**Problem to solve:**
Within the data below, state how many lines contain the string "factor". Provide the number only.

**The records:**
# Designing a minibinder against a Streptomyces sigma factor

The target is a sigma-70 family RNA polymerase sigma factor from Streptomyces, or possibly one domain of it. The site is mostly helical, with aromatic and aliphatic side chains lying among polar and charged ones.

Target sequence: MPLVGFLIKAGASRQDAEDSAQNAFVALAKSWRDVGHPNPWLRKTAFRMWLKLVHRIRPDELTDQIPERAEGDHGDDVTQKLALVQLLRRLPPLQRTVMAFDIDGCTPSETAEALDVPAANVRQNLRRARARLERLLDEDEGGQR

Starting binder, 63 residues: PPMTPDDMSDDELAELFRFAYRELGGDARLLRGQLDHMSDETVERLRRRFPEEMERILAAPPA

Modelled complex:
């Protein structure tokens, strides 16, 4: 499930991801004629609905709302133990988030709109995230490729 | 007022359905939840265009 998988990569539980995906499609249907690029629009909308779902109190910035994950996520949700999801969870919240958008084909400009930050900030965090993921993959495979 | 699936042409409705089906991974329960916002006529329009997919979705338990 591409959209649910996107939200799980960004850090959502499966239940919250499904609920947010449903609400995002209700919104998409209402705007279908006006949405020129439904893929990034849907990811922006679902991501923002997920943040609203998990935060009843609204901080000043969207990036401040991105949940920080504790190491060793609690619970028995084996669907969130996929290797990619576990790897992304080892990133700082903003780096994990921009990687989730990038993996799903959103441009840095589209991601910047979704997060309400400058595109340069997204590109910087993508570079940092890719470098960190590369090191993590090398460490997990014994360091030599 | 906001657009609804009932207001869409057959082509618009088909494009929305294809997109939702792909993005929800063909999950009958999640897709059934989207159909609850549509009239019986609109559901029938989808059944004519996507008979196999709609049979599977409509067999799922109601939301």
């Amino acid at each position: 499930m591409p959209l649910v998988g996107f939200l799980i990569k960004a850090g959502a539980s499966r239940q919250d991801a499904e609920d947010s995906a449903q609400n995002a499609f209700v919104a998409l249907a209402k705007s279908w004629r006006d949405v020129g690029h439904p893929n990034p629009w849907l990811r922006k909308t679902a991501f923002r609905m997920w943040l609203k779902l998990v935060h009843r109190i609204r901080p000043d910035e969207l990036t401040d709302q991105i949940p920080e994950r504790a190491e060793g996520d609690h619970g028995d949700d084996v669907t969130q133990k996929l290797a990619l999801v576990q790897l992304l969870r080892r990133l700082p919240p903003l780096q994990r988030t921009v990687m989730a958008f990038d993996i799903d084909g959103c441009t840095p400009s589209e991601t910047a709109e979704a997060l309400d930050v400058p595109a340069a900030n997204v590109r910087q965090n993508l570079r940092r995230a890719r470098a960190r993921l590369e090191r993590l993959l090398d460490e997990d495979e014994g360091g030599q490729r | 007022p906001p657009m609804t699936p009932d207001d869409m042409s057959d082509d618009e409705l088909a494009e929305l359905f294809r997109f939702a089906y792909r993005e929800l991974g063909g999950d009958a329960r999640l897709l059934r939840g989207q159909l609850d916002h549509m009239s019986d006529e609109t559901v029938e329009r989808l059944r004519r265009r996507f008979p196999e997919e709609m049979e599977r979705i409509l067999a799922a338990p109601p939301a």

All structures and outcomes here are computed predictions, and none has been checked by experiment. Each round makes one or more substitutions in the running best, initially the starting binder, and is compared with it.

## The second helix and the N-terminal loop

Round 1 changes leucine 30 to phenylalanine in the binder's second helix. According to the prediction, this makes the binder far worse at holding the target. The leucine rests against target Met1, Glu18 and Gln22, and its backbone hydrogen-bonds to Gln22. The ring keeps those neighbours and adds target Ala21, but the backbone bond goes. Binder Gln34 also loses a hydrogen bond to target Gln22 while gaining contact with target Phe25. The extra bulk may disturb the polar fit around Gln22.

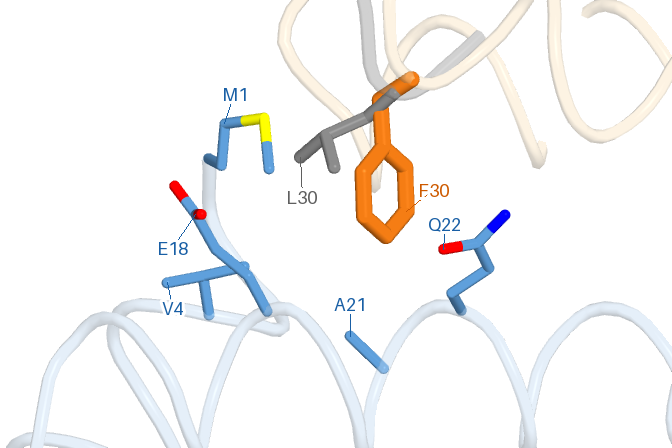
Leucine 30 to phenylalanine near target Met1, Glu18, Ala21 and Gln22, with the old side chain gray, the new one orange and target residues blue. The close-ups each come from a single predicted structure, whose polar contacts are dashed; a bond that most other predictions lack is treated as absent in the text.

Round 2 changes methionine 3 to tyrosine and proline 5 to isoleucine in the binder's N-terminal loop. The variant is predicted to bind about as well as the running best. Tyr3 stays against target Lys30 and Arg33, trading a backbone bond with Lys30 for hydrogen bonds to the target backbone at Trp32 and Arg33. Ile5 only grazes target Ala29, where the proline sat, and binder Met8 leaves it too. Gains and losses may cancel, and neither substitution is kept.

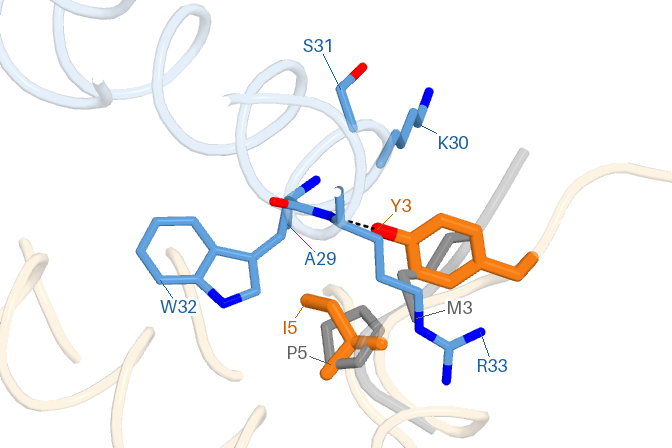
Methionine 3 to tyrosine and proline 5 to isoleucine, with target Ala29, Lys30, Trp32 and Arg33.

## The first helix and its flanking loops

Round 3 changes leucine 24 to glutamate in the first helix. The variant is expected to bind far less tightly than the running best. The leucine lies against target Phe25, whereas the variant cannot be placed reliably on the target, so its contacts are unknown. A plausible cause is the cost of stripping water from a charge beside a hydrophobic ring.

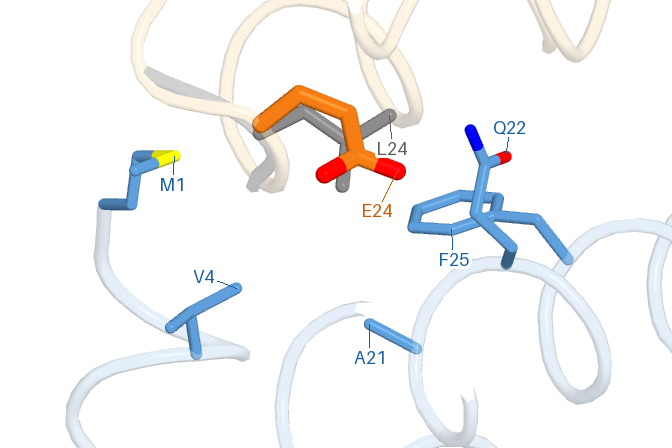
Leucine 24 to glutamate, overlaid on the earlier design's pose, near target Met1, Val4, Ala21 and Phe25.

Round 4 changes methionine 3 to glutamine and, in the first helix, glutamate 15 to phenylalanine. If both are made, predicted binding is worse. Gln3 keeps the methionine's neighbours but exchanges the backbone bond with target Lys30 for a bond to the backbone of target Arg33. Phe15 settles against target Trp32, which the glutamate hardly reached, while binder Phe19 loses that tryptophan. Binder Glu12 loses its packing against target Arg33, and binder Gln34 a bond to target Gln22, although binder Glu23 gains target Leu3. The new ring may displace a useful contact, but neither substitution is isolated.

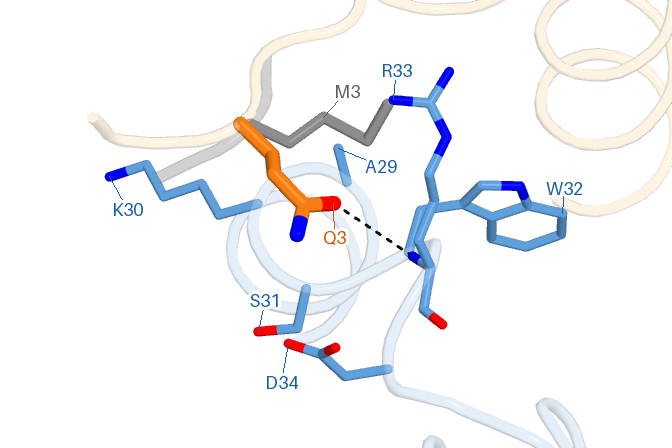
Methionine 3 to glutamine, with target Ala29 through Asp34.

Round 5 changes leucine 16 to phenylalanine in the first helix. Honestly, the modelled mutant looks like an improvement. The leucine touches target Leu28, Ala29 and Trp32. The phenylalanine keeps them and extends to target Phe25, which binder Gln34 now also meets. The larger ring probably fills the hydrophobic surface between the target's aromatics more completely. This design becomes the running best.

**Final answer:**
2